More recently, neural network interatomic potentials (NNIPs) have taken this trend to the next level, introducing models that predict the energy of atomic configurations using millions of parameters, which must be trained using techniques from machine learning. These NNIPs tend to be based on graph neural network architectures,20–23 and many NNIPs are equivariant, meaning that rotating the input geometry leads to a deterministic and easy-to-calculate transformation of the output.24–30 Energies predicted by an equivariant neural network are scalar quantities, so they are invariant to rotations of the input geometry. Predicted forces are vector quantities, subject to any rotation that is applied to the input geometry. See Geiger and Smidt31 for a more in-depth primer on equivariance in neural networks.
All of these approaches—from the two-parameter Lennard-Jones potential to the largest GemNet23 model with millions of parameters—follow the traditional paradigm of predicting energies and forces. These predicted energies and forces are then used to carry out structure relaxations, molecular dynamics simulations, Markov chain Monte Carlo simulations, etc. In contrast, in this work we propose learning about the potential energy landscape by training a machine learning model using a denoising objective on ground-state geometries, with no energy or force data in the training set.

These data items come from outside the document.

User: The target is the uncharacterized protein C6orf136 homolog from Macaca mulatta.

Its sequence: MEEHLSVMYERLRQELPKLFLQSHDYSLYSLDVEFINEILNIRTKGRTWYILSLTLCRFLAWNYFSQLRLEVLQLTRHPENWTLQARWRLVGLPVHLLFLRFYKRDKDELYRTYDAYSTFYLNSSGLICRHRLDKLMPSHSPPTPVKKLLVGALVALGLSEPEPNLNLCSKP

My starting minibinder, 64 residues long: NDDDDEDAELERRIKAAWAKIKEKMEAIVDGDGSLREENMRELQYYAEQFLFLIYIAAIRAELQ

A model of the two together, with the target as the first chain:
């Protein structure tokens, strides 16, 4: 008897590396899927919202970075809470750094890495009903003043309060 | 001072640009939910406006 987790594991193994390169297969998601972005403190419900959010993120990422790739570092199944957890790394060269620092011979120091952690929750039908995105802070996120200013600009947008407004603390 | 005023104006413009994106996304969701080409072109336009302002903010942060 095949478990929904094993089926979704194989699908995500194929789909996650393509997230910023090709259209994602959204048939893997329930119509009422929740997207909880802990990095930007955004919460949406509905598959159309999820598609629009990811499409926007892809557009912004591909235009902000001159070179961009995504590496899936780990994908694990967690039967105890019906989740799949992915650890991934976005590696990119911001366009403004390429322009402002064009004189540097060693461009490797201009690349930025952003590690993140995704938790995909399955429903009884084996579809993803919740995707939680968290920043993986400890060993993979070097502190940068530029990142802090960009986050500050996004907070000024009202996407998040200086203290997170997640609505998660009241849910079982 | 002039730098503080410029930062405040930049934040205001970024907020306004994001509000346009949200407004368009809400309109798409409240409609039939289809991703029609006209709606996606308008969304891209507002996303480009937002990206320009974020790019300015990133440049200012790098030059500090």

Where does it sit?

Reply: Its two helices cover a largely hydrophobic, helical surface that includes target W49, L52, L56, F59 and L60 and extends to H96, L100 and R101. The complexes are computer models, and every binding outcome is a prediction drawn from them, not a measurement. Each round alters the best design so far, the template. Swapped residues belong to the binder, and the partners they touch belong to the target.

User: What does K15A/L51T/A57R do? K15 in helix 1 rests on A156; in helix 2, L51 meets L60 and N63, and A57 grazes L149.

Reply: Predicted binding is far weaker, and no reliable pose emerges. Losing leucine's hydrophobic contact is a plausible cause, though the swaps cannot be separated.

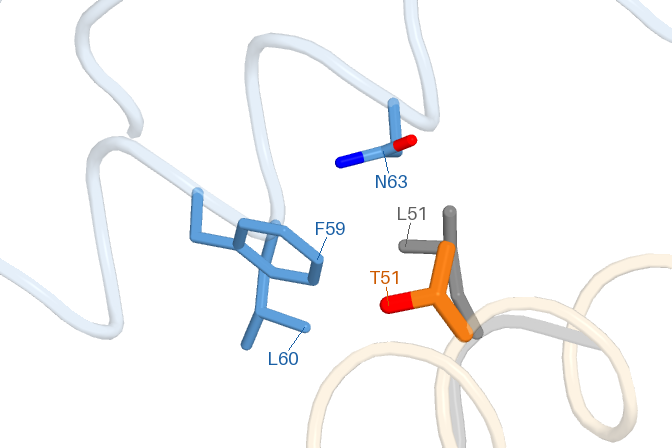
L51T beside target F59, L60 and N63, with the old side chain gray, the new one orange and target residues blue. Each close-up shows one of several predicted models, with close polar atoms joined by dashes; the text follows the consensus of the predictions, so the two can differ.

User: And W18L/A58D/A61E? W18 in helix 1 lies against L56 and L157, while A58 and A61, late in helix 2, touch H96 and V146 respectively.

Prior work has used denoising objectives in this domain for other purposes. Hoogeboom et al.,7 whose model we use in this work, trains an equivariant denoising diffusion model to generate molecules from scratch. Godwin et al.13 use a denoising objective as a regularization term for property prediction and one-shot structure relaxations. Zaidi et al.12 is most similar to this work, as they use a similar denoising objective to pretrain a graph neural network for molecular property prediction. They do not investigate the pretrained models themselves, focusing instead on using evaluating them only as starting points for fine-tuning a property prediction model. The success of their method motivates further study into what is learned via the denoising pretraining step.
To train a diffusion model to generate images, the model is repeatedly given images from the training set that have been corrupted with Gaussian noise, and it is tasked with predicting what noise was added. During training, the inputs to the model are corrupted with different amounts of noise. Sometimes, it faces images with only a small amount of noise, while at other times, the noise is so pronounced that the original image is nearly unrecognizable. Each time, the model is tasked with predicting what noise was added. The amount of noise added is controlled by the “diffusion step”, n, which ranges from n = 1 (low noise) to n = N (high noise), and the model takes n as an input, in addition to the corrupted image.† During training, every iteration samples a random diffusion step uniformly from n = 1 to N. Consequently, the model learns to make any image less noisy—whether it is already very noisy or only a bit noisy. To generate a new image during inference, the model is first given completely random Gaussian noise as the image, and n = N. The noise predicted by the model is subtracted from the image (after appropriate scaling), and the result is fed back into the model with n = N − 1. This process continues until reaching n = 1, at which point the original “image” has been completely denoised to obtain a purely generated image.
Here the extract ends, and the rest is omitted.